Records to process
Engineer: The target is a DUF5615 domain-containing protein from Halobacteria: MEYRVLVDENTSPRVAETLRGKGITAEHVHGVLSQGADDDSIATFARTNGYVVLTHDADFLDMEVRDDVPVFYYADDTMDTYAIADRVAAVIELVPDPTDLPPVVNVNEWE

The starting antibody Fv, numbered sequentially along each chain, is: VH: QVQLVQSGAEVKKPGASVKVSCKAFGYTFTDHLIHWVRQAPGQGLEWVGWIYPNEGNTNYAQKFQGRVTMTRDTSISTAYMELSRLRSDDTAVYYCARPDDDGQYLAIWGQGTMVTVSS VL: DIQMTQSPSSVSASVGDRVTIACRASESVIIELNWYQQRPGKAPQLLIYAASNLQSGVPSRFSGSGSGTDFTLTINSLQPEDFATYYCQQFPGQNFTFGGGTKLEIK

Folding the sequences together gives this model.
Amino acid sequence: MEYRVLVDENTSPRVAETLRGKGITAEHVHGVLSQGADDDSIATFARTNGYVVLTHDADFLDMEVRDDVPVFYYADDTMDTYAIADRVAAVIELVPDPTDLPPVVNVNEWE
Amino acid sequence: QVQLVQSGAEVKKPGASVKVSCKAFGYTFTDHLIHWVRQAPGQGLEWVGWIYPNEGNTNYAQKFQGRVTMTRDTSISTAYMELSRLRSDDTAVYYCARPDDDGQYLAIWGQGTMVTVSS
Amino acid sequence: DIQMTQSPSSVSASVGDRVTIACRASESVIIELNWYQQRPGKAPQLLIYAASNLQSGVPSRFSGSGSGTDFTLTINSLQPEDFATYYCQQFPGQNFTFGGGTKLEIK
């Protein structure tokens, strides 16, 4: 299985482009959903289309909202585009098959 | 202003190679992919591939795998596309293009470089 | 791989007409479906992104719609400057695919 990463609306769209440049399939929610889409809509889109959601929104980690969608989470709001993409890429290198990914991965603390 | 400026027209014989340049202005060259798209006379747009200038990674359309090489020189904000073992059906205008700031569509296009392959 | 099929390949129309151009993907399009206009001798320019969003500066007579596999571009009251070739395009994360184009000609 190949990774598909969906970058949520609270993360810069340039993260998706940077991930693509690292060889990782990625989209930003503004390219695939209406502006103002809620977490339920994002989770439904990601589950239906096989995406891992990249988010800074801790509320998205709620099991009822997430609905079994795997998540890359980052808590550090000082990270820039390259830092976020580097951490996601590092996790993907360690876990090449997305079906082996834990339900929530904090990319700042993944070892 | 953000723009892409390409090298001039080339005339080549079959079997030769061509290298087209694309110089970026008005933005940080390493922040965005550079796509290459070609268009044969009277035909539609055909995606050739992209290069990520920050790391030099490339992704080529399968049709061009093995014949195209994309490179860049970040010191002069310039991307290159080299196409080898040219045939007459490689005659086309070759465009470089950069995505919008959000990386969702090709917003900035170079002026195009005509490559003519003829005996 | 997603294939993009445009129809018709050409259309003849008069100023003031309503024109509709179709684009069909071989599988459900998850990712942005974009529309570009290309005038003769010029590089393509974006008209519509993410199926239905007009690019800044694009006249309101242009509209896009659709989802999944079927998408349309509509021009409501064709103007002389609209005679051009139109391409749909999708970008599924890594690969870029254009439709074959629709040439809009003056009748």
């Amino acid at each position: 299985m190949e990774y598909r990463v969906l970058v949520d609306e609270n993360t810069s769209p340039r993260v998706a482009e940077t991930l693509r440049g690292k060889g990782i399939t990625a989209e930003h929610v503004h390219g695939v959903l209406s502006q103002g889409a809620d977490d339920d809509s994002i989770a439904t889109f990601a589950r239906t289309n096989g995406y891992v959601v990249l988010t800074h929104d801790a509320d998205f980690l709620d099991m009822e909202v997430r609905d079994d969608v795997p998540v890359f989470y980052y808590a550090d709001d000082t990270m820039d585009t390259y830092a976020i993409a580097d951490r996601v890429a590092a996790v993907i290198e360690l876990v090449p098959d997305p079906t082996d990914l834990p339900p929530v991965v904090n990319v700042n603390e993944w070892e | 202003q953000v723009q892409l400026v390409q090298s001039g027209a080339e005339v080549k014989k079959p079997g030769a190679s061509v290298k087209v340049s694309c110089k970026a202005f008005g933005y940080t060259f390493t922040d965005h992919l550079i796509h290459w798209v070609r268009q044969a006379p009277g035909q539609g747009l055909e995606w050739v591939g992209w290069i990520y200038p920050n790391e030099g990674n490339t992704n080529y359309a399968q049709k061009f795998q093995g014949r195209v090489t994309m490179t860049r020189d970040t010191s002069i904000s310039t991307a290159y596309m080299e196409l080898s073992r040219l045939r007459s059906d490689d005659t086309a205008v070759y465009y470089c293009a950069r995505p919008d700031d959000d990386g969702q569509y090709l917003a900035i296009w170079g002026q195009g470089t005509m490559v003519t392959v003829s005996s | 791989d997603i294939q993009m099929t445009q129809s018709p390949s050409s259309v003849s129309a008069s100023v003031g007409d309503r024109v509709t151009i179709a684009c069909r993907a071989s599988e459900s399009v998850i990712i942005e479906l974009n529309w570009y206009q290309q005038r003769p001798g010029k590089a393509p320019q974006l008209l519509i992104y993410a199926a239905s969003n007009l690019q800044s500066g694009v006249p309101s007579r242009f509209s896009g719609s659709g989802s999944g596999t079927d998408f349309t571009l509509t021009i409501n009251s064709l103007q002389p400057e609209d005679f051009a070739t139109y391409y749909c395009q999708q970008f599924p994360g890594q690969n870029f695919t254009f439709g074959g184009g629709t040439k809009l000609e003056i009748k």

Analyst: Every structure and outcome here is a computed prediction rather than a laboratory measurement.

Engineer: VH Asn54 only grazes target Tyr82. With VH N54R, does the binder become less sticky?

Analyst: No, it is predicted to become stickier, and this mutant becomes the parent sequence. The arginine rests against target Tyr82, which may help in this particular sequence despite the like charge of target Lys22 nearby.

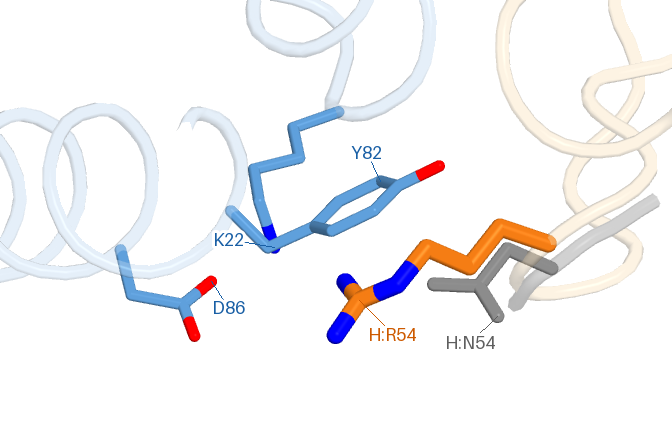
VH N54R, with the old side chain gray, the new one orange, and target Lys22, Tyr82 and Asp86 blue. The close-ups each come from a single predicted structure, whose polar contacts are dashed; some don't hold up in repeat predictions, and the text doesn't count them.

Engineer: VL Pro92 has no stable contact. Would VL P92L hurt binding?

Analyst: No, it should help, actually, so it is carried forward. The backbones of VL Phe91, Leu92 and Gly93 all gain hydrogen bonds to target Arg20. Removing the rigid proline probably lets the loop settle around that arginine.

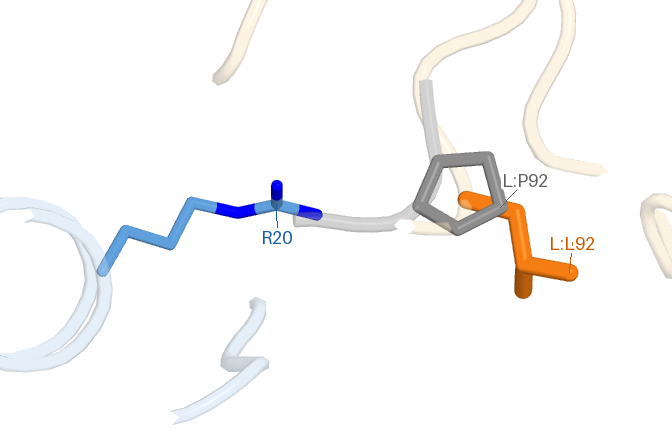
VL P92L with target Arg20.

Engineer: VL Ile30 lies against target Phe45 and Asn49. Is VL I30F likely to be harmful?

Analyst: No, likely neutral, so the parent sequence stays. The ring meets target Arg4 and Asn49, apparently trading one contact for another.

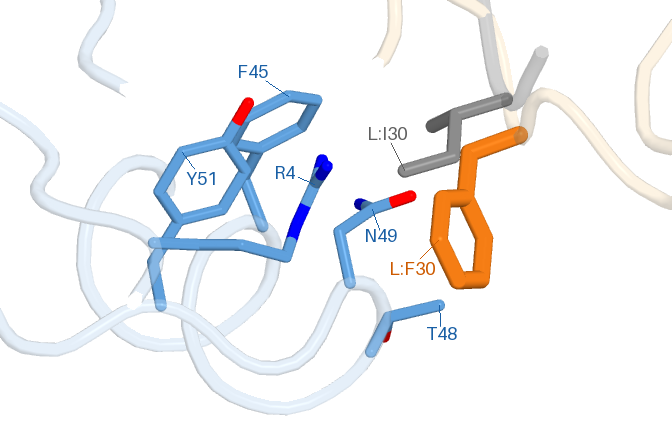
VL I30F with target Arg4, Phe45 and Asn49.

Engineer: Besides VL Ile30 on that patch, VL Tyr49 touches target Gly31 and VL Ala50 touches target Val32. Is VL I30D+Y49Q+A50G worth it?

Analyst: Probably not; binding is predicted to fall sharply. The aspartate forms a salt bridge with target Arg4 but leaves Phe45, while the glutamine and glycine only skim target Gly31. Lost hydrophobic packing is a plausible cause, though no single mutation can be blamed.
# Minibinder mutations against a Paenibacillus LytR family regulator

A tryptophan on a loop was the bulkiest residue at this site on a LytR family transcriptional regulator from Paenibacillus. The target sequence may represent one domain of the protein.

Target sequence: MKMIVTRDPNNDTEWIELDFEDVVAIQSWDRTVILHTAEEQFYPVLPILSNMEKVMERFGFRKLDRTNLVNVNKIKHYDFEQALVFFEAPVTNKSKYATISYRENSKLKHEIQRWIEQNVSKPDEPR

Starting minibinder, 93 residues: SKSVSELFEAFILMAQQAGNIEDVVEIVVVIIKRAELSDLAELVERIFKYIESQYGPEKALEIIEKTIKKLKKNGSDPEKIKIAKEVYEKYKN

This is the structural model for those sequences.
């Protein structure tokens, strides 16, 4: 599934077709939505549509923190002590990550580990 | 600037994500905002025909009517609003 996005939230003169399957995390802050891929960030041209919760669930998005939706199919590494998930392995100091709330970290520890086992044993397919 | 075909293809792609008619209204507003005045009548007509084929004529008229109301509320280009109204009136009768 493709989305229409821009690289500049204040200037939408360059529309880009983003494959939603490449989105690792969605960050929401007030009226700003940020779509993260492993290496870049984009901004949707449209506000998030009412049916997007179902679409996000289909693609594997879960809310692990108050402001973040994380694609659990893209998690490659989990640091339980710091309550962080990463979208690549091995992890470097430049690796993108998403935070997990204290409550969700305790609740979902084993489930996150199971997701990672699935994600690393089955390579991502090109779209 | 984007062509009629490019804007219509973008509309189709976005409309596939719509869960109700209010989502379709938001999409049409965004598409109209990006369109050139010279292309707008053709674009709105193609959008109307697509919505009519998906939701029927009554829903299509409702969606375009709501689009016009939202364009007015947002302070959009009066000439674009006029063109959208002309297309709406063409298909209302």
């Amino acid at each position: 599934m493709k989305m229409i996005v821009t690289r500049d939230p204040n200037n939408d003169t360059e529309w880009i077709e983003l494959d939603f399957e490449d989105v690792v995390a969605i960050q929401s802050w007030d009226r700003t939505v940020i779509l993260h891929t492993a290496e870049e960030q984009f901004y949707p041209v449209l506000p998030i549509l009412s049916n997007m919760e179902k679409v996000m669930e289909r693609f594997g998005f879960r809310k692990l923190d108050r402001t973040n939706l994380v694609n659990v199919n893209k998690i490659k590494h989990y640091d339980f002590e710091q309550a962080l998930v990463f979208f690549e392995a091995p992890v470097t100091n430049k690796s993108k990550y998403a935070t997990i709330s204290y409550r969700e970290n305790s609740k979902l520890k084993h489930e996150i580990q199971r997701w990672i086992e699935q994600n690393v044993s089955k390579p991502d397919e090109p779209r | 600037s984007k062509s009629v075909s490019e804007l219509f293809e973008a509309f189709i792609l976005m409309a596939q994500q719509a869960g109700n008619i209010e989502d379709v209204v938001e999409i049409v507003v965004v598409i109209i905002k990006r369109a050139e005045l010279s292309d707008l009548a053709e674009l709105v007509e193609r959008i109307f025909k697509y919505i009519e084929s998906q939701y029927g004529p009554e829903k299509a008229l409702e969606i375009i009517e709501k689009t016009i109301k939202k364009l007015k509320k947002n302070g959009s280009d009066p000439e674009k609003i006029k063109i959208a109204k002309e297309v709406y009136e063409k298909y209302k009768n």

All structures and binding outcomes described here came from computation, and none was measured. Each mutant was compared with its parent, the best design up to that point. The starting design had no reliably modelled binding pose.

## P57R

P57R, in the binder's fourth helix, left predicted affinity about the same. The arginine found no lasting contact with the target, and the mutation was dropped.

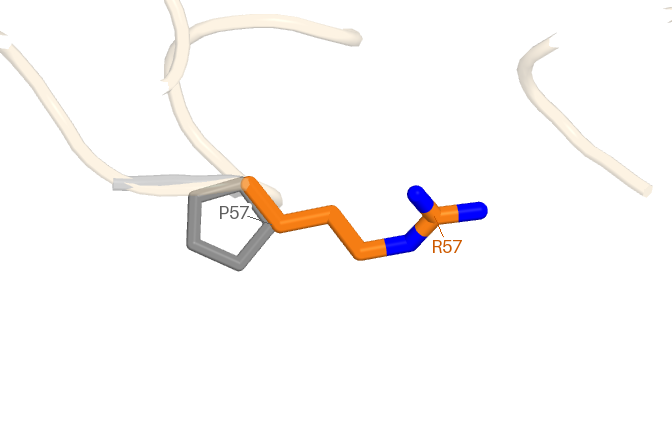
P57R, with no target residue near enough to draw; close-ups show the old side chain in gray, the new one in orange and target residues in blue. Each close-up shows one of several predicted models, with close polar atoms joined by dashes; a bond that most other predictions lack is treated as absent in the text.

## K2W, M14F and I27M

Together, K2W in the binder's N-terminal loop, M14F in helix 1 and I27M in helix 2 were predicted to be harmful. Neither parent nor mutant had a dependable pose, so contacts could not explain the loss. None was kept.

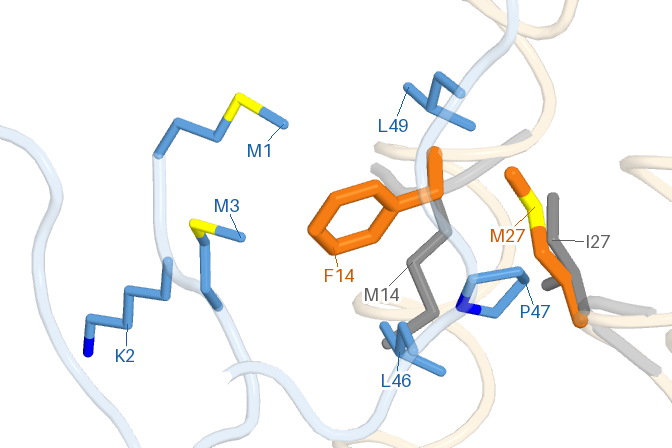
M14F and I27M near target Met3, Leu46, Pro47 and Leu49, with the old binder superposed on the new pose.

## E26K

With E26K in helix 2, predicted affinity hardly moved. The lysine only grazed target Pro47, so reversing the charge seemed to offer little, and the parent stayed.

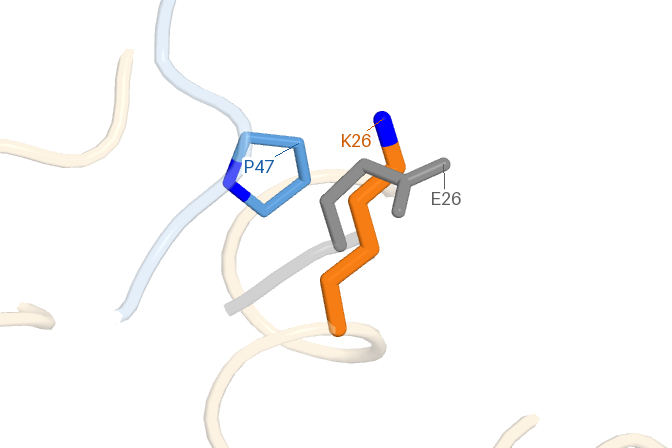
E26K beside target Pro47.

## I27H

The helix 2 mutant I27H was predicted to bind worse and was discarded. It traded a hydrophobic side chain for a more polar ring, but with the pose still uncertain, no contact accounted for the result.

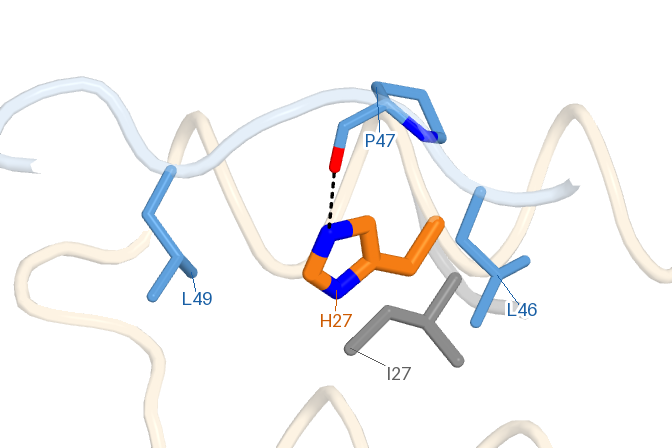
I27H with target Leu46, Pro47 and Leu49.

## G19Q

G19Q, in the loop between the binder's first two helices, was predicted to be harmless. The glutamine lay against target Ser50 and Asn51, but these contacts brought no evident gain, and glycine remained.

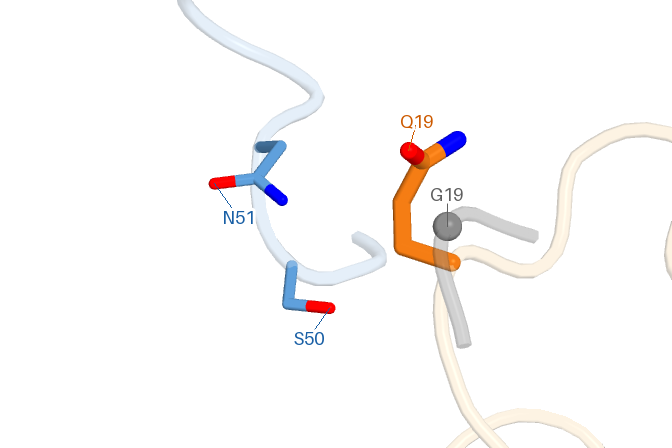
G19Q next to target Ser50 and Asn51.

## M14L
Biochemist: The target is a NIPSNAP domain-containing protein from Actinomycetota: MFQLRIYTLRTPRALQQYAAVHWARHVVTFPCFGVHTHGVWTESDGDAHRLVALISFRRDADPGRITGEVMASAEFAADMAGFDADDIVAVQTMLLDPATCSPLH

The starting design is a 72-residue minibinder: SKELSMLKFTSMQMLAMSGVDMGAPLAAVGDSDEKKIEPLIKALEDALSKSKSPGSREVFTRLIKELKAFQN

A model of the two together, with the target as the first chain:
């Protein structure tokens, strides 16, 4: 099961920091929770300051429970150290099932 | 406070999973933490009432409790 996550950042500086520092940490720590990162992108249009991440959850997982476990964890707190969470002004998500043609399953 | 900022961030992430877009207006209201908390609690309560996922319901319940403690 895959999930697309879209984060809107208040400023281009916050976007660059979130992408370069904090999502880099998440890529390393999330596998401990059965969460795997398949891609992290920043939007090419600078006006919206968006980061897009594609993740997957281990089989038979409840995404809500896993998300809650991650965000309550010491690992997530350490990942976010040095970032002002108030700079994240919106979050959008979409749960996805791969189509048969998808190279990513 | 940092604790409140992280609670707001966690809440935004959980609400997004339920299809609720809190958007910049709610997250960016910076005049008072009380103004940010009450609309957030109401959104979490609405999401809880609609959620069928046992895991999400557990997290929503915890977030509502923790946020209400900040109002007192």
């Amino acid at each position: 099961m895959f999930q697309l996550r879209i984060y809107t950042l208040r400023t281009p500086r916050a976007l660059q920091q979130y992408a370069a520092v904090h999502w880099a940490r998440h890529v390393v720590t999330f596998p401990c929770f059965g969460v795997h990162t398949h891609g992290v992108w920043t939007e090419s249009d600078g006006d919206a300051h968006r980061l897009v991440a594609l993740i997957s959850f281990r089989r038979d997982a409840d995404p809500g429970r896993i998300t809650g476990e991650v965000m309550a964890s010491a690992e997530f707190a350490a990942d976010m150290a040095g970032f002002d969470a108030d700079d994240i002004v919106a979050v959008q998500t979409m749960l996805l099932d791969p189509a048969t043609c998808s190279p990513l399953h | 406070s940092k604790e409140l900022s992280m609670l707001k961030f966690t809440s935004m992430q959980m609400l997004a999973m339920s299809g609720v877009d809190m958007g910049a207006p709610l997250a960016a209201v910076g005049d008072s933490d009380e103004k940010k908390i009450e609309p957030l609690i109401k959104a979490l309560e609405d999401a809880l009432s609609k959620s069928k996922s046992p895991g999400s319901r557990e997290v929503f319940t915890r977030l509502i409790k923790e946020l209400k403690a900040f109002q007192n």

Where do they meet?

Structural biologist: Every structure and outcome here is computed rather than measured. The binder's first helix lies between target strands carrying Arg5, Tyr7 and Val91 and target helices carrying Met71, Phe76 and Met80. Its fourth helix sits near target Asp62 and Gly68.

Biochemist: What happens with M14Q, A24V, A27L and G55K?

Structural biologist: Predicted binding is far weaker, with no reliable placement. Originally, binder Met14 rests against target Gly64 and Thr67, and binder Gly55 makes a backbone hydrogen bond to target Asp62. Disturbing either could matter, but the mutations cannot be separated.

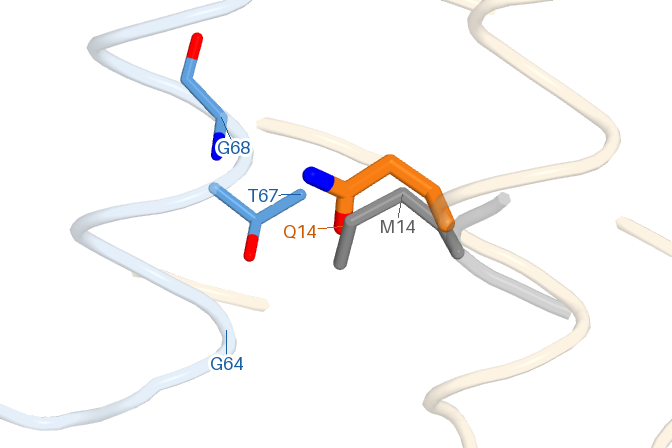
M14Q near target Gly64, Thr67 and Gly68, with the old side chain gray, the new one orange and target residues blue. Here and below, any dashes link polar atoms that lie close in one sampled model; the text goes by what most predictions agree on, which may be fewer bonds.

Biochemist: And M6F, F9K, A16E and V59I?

What to do
Every line above with the word "ring" is to be copied out.

Exercise answer
Analyst: No, likely neutral, so the parent sequence stays. The ring meets target Arg4 and Asn49, apparently trading one contact for another.
The helix 2 mutant I27H was predicted to bind worse and was discarded. It traded a hydrophobic side chain for a more polar ring, but with the pose still uncertain, no contact accounted for the result.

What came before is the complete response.